In this study, we show that capture by hybridization (CBH) can offer a good balance between MTG and MTB, allowing the detection of a broader spectrum of phyla than MTB, and the reconstruction of full-length barcodes of up to 2000 bp allows the potential for robust phylogenetic reconstruction to improve the resolution of taxonomic assignments of poorly studied taxa (Wilson, Brandon-Mong, Gan, & Sing, 2018).
The approach applied here, initially developed for prokaryotes by Gasc and Peyret (2018), confirms that CBH can be adapted to describe bacterial communities in the marine realm.

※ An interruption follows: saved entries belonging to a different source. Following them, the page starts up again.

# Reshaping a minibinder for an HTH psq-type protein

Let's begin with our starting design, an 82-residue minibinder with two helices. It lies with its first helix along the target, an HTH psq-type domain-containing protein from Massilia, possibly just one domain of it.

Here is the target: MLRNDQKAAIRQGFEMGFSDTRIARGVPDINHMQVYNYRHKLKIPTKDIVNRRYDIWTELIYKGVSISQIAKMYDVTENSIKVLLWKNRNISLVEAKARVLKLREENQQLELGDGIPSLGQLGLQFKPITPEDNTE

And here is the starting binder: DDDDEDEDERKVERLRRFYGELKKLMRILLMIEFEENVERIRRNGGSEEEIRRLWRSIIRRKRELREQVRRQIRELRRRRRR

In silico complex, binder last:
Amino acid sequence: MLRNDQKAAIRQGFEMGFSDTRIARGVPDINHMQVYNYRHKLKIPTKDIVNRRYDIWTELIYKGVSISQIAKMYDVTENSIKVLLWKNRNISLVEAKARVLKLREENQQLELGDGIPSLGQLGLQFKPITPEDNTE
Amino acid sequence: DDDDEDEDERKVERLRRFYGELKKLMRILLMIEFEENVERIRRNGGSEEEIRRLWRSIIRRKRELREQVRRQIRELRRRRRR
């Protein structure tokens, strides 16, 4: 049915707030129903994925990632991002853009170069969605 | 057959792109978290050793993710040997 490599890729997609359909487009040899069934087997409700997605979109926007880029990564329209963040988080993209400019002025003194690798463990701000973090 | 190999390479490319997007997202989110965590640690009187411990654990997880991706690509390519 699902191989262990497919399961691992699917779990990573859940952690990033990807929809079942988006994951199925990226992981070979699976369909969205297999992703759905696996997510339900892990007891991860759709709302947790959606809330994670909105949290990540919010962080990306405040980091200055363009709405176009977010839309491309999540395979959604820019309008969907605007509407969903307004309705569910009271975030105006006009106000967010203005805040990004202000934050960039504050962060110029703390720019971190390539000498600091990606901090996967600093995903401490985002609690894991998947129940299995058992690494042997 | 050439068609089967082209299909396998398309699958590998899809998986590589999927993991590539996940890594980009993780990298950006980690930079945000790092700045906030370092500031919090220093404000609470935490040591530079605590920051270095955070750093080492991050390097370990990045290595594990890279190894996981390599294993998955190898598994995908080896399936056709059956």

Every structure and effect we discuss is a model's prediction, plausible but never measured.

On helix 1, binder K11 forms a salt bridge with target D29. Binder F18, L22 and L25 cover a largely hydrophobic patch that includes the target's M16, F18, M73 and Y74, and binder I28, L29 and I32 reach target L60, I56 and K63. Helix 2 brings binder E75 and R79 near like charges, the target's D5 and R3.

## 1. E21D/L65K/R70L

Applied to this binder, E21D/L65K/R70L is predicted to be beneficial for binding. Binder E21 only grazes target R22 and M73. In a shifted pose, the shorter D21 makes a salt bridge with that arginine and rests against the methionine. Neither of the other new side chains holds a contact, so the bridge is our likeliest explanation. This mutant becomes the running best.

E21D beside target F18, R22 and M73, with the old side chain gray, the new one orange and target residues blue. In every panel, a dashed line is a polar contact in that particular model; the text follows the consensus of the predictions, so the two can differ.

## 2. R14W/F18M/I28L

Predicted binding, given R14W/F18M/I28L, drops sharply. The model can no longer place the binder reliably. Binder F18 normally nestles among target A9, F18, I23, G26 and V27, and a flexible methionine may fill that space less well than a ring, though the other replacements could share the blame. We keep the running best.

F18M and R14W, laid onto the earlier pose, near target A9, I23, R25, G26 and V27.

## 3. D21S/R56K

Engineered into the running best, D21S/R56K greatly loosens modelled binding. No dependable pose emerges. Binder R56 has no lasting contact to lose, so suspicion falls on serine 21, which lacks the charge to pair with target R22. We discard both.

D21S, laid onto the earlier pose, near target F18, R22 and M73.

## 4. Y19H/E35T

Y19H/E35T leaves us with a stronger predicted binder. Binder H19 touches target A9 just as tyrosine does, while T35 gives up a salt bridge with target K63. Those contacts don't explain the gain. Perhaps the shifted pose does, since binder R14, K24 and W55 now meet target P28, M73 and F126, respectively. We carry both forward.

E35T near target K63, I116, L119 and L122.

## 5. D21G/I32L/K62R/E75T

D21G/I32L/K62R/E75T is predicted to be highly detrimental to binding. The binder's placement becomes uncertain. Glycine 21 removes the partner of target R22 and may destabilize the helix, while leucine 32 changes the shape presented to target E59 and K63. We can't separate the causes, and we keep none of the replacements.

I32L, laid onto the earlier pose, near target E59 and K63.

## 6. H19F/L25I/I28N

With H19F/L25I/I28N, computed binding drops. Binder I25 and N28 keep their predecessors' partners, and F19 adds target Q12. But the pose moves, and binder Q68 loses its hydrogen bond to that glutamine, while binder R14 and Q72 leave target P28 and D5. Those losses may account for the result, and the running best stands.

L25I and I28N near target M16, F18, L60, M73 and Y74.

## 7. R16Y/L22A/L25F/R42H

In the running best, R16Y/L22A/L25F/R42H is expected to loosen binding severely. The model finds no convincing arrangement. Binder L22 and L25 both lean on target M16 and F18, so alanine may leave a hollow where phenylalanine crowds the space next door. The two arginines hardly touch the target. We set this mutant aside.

Furthermore, the first assay of transfer of this methodology to deep-sea metazoan communities proved successful, with five more phyla (upon 16) detected with CBH than MTB. This is in line with other recent CBH studies targeting more restrictive sets of metazoan phyla from bulk DNA, their conservative ethanol or eDNA samples (here freshwater and sediment; Gauthier et al., 2020; Shokralla et al., 2016; Wilcox et al., 2018). All these studies also demonstrated the ability of CBH to overcome biases due to PCR steps in MTB and enhance detection rates, leading not only to a more reliable representation of the species present in the samples but also of their relative biomasses, highlighting possibilities for quantitative analyses. Here, CBH results confirmed the improvement of biodiversity inventories allowed by direct taxonomic identification using Kraken2, which is based on exact k-mer matches and clustering of detected taxa to the lowest common ancestor (Wood & Salzberg, 2014). The sequence reads included different fragments within the 18S gene and were not merged. One must thus keep in mind this may contribute to a larger amount of taxa detected with CBH than with MTB, where sequences are merged pairwise, filtered, clustered and are all from identical positions, yet this clearly does not explain the broadest spectra of diversity with 5 (>30%) more phyla detected with CBH than MTB.
The second aim of this study was the reconstruction of full barcodes to detect a broader spectrum of diversity and to enable robust phylogenetic reconstruction with long sequences. This has been proven feasible and underlines that a much greater sequencing depth than the one used in this first assay will be required. An example of successful reconstruction of long fragments and increased resolution is the case of Porifera taxa in sample 1A. While MTB detected only 3 taxa, 20 identifications assigned to distinct taxa were recorded with CBH short, resulting in 29 long sequences with CBH long, assigned to 12 clearly identified species. The different hypervariable regions of 18S used for MTB vary in their resolution for the different phyla and nucleotide positions (Machida & Knowlton, 2012); using a full barcode thus clearly improves the number and quality of detected taxa, as exemplified in sample 1A for Porifera . The full 18S should thus be targeted to obtain the best out of the two objectives of CBH: i) increase the breadth of phyla detected and improve their taxonomic identification and ii) enable several robust phylogenetic and phylogeographic approaches to describe and unravel the biodiversity of deep-sea communities. In addition, focusing on longer fragments will limit sources of “contamination” and focus on contemporary communities by limiting the contribution of extracellular DNA from marine sediments (Torti, Lever, & Jørgensen, 2015).